--- PROVIDED INFORMATION Enclosed Below ---

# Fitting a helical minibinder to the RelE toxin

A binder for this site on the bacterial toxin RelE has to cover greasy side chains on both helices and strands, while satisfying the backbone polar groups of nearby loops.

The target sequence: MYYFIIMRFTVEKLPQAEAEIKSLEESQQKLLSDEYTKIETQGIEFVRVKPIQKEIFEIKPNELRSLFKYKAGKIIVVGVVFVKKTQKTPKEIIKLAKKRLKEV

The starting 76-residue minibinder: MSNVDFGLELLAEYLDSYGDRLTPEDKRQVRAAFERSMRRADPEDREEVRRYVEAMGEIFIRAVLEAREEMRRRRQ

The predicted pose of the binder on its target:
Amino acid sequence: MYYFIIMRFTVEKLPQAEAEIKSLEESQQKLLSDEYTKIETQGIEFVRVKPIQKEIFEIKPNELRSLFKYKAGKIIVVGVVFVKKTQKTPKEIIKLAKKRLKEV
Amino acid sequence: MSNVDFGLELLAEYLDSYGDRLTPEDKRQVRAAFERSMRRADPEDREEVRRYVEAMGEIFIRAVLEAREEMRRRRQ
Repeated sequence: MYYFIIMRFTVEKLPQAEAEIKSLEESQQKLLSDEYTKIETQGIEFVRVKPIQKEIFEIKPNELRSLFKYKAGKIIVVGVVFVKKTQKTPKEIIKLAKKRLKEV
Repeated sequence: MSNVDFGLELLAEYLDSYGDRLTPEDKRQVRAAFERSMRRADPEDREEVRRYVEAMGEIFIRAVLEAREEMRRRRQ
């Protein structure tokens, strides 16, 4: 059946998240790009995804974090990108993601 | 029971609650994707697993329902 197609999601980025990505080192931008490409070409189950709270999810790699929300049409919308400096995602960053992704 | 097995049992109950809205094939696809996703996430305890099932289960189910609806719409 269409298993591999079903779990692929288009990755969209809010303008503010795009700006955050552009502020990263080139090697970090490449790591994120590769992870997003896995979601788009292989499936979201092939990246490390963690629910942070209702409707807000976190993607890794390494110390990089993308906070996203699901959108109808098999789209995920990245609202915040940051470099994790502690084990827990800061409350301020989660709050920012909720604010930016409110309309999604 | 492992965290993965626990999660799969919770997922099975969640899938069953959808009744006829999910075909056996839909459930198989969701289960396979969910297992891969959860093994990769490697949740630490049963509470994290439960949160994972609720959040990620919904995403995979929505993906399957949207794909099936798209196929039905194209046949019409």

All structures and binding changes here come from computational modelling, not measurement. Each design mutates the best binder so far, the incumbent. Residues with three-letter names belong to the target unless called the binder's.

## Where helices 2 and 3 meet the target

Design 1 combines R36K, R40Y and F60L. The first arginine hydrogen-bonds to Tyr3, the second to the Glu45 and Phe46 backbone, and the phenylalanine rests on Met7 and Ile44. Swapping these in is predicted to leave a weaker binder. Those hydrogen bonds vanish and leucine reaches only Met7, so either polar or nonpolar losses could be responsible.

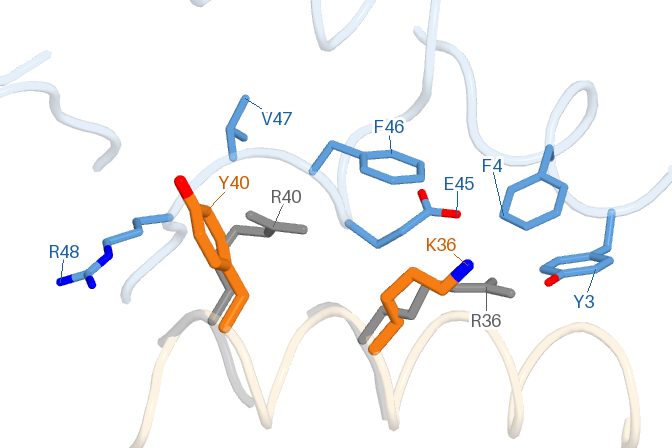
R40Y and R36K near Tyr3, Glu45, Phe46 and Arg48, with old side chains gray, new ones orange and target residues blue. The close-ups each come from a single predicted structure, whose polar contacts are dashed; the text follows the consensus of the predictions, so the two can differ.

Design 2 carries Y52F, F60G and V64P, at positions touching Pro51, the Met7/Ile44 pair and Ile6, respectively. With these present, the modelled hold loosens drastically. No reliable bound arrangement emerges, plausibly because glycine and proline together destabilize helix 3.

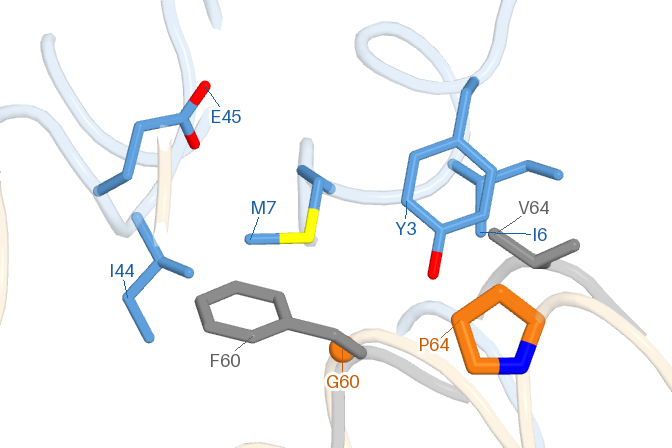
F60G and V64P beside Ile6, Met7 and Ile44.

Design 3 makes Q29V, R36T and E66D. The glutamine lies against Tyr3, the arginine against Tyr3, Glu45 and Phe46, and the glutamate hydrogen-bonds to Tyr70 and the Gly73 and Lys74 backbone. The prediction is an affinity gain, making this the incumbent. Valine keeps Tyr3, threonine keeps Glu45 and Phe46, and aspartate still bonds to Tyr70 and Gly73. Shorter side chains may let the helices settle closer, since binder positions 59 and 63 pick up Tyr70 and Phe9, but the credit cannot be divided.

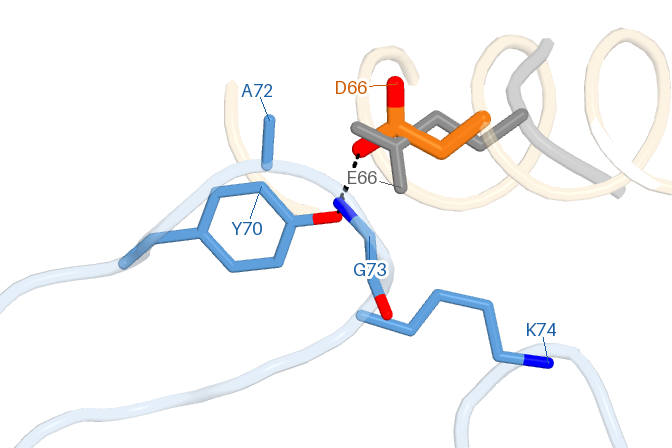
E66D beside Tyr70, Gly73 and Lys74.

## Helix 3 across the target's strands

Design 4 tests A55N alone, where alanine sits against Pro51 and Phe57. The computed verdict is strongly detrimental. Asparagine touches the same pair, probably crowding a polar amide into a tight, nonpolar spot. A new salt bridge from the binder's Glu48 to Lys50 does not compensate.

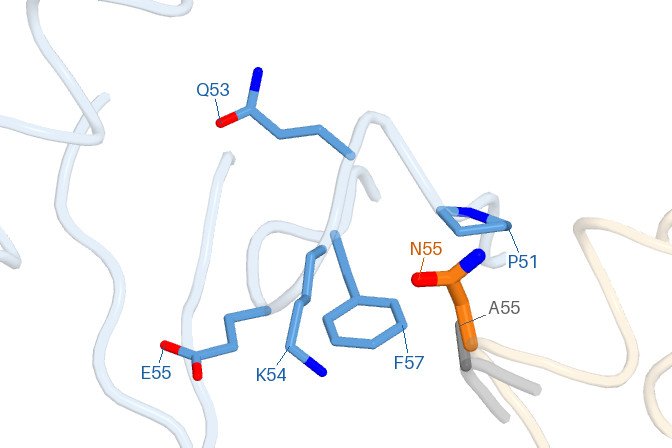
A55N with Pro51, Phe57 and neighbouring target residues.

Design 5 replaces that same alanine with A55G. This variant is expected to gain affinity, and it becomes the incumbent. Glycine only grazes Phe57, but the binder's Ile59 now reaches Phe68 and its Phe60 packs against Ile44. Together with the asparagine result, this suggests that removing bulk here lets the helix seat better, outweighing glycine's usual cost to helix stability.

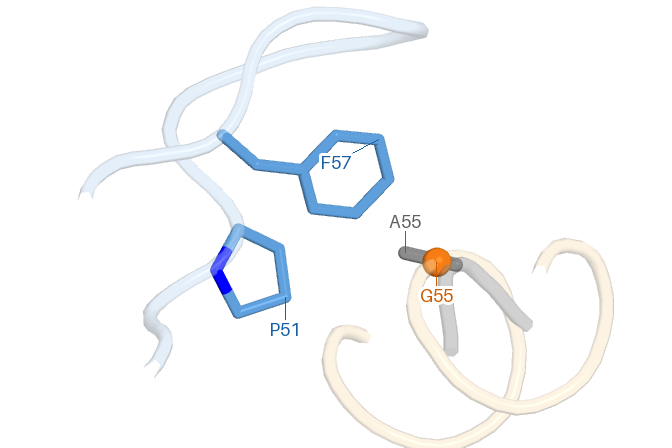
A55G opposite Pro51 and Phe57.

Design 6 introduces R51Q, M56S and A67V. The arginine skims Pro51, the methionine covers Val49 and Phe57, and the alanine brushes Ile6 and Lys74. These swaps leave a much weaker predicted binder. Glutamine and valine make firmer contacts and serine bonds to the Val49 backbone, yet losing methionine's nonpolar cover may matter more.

--- End of Enclosed PROVIDED INFORMATION ---

**YOUR OBJECTIVE**
How many lines in these entries hold the string "predicted"? Answer with the number alone.

**SOLVED EXERCISE**
4